Stored data entries:
--- START ---

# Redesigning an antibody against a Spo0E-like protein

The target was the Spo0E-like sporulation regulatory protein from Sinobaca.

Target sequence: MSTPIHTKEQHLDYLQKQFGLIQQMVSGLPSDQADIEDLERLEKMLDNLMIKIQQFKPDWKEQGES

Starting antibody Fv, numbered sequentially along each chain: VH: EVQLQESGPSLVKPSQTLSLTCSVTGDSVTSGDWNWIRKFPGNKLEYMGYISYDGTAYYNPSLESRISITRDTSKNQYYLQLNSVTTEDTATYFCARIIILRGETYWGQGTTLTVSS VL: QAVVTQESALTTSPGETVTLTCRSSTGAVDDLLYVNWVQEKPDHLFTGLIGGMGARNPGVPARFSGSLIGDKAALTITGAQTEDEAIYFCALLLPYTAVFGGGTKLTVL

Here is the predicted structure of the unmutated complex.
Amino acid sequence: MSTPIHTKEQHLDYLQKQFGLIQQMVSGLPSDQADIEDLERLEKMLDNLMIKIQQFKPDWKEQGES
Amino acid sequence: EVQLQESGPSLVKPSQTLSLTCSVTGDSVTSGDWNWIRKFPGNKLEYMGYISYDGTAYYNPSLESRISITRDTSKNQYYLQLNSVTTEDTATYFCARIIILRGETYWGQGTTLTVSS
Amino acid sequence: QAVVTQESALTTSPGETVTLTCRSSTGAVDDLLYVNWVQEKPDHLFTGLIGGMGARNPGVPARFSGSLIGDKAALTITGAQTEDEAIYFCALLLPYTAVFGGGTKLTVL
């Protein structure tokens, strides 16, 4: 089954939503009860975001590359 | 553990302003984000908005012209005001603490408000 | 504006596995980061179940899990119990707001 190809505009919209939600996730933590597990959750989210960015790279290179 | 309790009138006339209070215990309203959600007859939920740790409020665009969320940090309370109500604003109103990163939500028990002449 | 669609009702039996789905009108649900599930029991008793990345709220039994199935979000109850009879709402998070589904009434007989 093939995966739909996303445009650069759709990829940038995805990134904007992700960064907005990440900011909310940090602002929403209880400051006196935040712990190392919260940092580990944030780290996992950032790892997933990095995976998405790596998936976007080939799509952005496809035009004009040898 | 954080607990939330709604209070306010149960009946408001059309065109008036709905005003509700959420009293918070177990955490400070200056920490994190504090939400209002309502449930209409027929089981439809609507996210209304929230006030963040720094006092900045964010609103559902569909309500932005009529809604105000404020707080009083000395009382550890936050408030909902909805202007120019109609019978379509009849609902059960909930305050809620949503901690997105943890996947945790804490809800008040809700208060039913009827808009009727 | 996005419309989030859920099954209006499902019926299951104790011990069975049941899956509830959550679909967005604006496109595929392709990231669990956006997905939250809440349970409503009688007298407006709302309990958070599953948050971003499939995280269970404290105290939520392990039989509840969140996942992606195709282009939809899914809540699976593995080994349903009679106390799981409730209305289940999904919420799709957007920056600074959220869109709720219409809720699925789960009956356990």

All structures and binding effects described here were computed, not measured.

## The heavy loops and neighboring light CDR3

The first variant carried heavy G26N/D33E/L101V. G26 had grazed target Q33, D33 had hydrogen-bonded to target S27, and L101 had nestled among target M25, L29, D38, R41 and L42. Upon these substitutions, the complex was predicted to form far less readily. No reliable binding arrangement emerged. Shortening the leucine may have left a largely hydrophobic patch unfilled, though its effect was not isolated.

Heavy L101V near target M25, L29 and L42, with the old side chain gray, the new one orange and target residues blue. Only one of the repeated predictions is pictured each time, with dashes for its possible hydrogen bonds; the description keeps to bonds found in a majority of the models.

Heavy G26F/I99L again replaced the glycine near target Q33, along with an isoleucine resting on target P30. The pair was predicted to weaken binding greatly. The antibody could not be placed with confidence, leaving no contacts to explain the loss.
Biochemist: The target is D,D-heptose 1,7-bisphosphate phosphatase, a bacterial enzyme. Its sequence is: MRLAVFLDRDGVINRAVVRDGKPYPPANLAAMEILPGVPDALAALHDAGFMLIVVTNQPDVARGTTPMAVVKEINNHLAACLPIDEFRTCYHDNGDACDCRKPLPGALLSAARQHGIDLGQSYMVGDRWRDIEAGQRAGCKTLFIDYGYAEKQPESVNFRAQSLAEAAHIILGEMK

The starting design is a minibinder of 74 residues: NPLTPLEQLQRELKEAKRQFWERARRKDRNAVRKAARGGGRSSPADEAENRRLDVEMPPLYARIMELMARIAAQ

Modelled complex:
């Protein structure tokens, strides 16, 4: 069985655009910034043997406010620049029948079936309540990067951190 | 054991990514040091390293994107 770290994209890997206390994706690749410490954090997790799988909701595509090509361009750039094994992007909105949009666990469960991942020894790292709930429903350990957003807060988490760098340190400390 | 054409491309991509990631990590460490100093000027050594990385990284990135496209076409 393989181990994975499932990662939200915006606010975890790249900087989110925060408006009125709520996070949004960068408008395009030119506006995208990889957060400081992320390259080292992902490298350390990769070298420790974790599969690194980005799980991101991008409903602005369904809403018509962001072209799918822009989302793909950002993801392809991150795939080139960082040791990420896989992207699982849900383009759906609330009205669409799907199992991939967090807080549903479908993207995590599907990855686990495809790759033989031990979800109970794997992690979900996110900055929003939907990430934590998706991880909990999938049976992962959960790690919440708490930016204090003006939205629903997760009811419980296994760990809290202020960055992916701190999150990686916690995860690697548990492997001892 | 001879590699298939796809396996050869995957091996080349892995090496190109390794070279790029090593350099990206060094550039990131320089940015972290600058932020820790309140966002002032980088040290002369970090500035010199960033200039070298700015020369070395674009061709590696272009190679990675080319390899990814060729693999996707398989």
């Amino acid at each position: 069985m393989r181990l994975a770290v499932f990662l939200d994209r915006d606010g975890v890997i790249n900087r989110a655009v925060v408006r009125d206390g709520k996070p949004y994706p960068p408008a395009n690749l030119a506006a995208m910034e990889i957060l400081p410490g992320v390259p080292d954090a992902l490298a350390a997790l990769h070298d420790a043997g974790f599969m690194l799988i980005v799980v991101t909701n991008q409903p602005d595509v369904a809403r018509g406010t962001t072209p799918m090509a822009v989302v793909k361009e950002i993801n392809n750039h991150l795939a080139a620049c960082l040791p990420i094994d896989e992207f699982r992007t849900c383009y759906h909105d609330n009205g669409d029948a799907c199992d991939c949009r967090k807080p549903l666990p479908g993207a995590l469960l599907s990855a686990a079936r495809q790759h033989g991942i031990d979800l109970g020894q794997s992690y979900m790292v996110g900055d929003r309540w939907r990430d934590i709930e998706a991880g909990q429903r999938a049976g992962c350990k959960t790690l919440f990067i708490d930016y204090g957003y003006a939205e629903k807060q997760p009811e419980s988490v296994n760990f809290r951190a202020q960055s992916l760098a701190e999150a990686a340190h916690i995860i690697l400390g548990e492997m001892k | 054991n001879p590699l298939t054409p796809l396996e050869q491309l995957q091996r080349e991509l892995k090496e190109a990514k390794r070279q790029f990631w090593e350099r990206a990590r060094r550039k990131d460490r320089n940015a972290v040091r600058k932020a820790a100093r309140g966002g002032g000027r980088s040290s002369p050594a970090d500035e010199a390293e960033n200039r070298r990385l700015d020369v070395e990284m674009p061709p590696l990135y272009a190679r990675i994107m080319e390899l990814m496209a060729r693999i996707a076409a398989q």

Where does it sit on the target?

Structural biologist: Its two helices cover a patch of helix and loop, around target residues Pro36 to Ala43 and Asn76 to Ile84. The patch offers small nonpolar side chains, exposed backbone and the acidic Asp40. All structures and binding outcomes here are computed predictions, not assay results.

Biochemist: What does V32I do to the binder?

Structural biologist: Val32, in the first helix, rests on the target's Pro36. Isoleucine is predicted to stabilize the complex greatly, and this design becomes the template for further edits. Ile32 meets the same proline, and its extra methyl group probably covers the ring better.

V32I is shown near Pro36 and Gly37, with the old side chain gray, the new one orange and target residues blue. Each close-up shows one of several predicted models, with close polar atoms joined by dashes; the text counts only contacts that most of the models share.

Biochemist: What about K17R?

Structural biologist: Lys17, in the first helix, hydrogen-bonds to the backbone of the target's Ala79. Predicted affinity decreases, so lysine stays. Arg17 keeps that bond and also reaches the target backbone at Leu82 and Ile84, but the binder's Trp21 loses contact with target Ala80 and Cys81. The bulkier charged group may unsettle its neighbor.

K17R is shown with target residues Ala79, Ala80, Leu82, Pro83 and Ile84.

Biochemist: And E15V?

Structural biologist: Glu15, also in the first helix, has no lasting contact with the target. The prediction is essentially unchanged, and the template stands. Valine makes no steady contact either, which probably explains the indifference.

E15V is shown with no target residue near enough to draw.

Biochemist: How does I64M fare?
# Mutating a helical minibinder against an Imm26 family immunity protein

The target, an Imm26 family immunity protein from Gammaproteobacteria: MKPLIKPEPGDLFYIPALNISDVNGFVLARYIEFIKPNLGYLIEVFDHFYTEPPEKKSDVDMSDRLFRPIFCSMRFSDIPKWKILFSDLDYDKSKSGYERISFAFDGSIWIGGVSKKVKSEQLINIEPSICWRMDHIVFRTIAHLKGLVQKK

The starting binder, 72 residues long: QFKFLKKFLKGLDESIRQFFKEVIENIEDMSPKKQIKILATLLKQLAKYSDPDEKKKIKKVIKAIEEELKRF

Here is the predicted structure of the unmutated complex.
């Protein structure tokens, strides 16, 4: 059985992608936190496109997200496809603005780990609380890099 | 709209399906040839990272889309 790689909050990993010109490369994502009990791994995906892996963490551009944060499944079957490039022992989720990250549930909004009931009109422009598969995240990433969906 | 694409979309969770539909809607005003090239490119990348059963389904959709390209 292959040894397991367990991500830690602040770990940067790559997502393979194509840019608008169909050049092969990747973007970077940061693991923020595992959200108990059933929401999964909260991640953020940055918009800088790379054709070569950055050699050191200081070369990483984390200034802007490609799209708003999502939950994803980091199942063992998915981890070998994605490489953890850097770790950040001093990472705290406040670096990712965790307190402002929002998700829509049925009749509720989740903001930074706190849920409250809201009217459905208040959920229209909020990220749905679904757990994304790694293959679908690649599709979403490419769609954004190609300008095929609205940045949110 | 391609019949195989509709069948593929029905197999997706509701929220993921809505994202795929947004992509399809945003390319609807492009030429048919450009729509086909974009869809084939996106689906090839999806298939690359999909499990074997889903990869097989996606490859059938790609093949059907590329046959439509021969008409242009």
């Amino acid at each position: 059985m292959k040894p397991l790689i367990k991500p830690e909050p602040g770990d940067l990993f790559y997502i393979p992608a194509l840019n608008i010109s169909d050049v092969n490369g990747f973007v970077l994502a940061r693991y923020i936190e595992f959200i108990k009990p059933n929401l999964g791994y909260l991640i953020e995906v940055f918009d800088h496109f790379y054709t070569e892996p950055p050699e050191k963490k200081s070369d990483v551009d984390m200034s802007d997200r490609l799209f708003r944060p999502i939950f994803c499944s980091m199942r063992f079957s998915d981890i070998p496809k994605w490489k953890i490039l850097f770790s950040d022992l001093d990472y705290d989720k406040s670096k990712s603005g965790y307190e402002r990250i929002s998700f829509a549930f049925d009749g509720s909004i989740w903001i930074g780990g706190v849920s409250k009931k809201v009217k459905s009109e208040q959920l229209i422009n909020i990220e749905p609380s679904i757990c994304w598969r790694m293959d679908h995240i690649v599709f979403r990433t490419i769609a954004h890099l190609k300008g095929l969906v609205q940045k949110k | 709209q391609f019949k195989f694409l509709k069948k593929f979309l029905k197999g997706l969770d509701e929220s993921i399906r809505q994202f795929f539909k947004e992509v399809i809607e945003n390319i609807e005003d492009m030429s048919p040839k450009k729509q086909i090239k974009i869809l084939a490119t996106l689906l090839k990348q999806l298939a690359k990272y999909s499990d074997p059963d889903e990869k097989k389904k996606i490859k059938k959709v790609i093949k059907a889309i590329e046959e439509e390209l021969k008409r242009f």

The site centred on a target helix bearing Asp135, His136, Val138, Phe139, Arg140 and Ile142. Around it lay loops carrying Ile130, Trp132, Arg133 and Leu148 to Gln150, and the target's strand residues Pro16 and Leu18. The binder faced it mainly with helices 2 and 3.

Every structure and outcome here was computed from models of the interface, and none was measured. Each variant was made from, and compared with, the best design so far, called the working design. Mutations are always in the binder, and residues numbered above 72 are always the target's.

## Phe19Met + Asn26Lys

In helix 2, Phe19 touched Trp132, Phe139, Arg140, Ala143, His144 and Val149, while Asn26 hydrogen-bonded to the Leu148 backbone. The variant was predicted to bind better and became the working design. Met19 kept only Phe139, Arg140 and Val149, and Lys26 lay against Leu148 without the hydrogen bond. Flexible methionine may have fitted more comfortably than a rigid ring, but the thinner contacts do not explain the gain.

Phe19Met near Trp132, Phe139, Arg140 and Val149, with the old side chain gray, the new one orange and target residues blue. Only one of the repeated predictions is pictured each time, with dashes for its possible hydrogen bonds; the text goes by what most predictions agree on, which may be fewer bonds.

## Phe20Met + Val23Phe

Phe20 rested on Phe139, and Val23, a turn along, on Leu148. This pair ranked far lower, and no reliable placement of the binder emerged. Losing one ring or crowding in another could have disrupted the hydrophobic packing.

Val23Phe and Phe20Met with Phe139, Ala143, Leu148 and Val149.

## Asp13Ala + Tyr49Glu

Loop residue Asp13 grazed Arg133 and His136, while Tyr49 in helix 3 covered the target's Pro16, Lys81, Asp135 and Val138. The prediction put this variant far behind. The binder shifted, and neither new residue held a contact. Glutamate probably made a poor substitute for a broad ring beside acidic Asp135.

--- END ---

> Exercise goal: All lines from the one that contains "Every structure and" to the end of the records above are to be copied exactly; leave out the rest.

> Task response:
Every structure and outcome here was computed from models of the interface, and none was measured. Each variant was made from, and compared with, the best design so far, called the working design. Mutations are always in the binder, and residues numbered above 72 are always the target's.

## Phe19Met + Asn26Lys

In helix 2, Phe19 touched Trp132, Phe139, Arg140, Ala143, His144 and Val149, while Asn26 hydrogen-bonded to the Leu148 backbone. The variant was predicted to bind better and became the working design. Met19 kept only Phe139, Arg140 and Val149, and Lys26 lay against Leu148 without the hydrogen bond. Flexible methionine may have fitted more comfortably than a rigid ring, but the thinner contacts do not explain the gain.

Phe19Met near Trp132, Phe139, Arg140 and Val149, with the old side chain gray, the new one orange and target residues blue. Only one of the repeated predictions is pictured each time, with dashes for its possible hydrogen bonds; the text goes by what most predictions agree on, which may be fewer bonds.

## Phe20Met + Val23Phe

Phe20 rested on Phe139, and Val23, a turn along, on Leu148. This pair ranked far lower, and no reliable placement of the binder emerged. Losing one ring or crowding in another could have disrupted the hydrophobic packing.

Val23Phe and Phe20Met with Phe139, Ala143, Leu148 and Val149.

## Asp13Ala + Tyr49Glu

Loop residue Asp13 grazed Arg133 and His136, while Tyr49 in helix 3 covered the target's Pro16, Lys81, Asp135 and Val138. The prediction put this variant far behind. The binder shifted, and neither new residue held a contact. Glutamate probably made a poor substitute for a broad ring beside acidic Asp135.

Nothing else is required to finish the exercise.